In-Office Patient Registration Procedures

  • Mask use should reflect federal, state, and local regulations and conditions.
  • Screen patients as appropriate.
  • Reschedule known or suspected COVID-19 positive patients or provide a referral to an appropriately equipped facility.
  • Continue routine sanitization and disinfection of high touch areas in the patient registration area.

Reception Area Preparation Strategies

  • Mask usage as per federal, state, and local regulations and conditions.
  • Social distancing as per federal, state, and local regulations.
  • Continue routine sanitization and disinfection of high touch areas in the patient registration area. Resource: CDC’s Steps Healthcare Facilities Can Take to Stay Prepared for COVID-19

Chairside Checklist

  • Refer to the hazard assessment when establishing clinic protocols.
  • Use best clinical judgment regarding hand shaking.

Staff Protection Strategies

Professional judgment should be exercised when considering the following strategies. Pay attention to any evolving CDC guidelines for health care providers, as well as state and local ordinances. Be sure to check state regulations for vaccine mandates.

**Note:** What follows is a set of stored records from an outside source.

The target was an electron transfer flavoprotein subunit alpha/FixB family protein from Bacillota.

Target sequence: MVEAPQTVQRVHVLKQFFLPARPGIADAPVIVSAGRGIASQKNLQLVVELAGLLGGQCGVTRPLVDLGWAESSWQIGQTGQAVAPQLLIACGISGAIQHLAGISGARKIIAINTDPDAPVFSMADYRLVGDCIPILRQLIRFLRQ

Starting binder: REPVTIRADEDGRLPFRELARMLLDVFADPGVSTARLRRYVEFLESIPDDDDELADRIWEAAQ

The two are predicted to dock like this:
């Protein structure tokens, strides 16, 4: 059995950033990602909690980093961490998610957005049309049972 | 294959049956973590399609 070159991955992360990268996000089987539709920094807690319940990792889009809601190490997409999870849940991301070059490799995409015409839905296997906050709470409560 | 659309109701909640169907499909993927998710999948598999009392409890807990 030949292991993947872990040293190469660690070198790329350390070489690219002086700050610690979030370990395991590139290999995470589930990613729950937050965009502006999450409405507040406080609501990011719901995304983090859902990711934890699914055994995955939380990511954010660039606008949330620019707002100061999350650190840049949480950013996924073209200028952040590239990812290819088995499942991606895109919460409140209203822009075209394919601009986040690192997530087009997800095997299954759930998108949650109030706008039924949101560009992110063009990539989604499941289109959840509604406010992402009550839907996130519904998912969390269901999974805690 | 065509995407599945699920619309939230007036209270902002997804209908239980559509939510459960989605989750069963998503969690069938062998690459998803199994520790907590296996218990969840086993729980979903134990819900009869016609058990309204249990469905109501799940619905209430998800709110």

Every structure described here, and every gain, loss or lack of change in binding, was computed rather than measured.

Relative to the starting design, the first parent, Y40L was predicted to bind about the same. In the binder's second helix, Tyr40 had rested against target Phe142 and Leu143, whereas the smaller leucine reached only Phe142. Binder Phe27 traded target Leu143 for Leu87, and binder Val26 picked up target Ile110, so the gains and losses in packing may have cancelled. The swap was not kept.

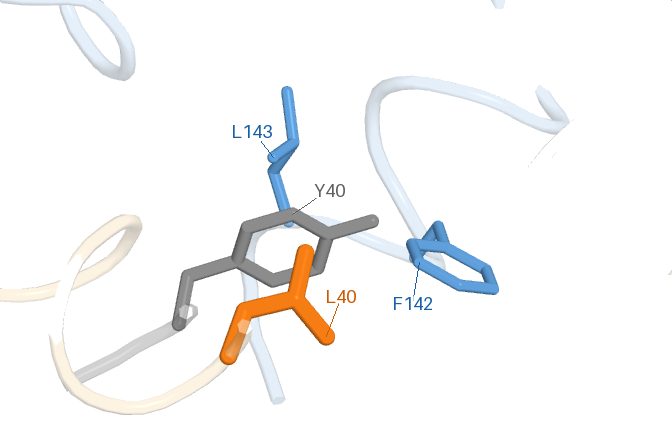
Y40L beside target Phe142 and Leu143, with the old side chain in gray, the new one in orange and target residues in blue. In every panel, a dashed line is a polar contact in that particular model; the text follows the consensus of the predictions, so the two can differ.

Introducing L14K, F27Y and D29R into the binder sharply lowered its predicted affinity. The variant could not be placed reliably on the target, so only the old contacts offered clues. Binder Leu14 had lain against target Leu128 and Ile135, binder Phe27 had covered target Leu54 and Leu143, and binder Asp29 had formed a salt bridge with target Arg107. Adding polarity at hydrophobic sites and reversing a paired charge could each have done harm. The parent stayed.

  • Source control. In general, fully vaccinated Dental Health Care Personnel (DHCP) should continue to wear source control while at work in most instances. However, fully vaccinated DHCP could dine and socialize together in break rooms and conduct in-person meetings without source control or physical distancing. If unvaccinated DHCP are present, everyone should wear source control and adjust furniture to maintain social distancing of 6 feet between employees, where possible.
  • Staff who use public transportation. The CDC issued an Order that required face masks to be worn by all people while on public transportation (which included all passengers and all personnel operating conveyances) traveling into, within, or out of the United States and U.S. territories. While those who are fully vaccinated may resume many activities without wearing a mask, the travel environment presents a unique set of circumstances based on the number and close interaction of travelers (both vaccinated and unvaccinated).
  • Utilize the Hazard Assessment and the Checklist.

Hand Hygiene

Take steps to ensure that everyone adheres to hand hygiene practices; upon entry into the workplace; before and after any contact with patients; after contact with contaminated surfaces or equipment; and upon entry to and exit from common private staff areas such as employee lounges, locker rooms, or lunch rooms. See the ADA’s Hand Hygiene for the Dental Team resource.

COVID-19 Employee Screening

Dentists should continue to screen staff and other non-patients entering the practice so that suspected or known COVID-19 positive people are not entering the facility. Screening may be conducted by asking employees to self-monitor before reporting to work or may be conducted in-person by the employer.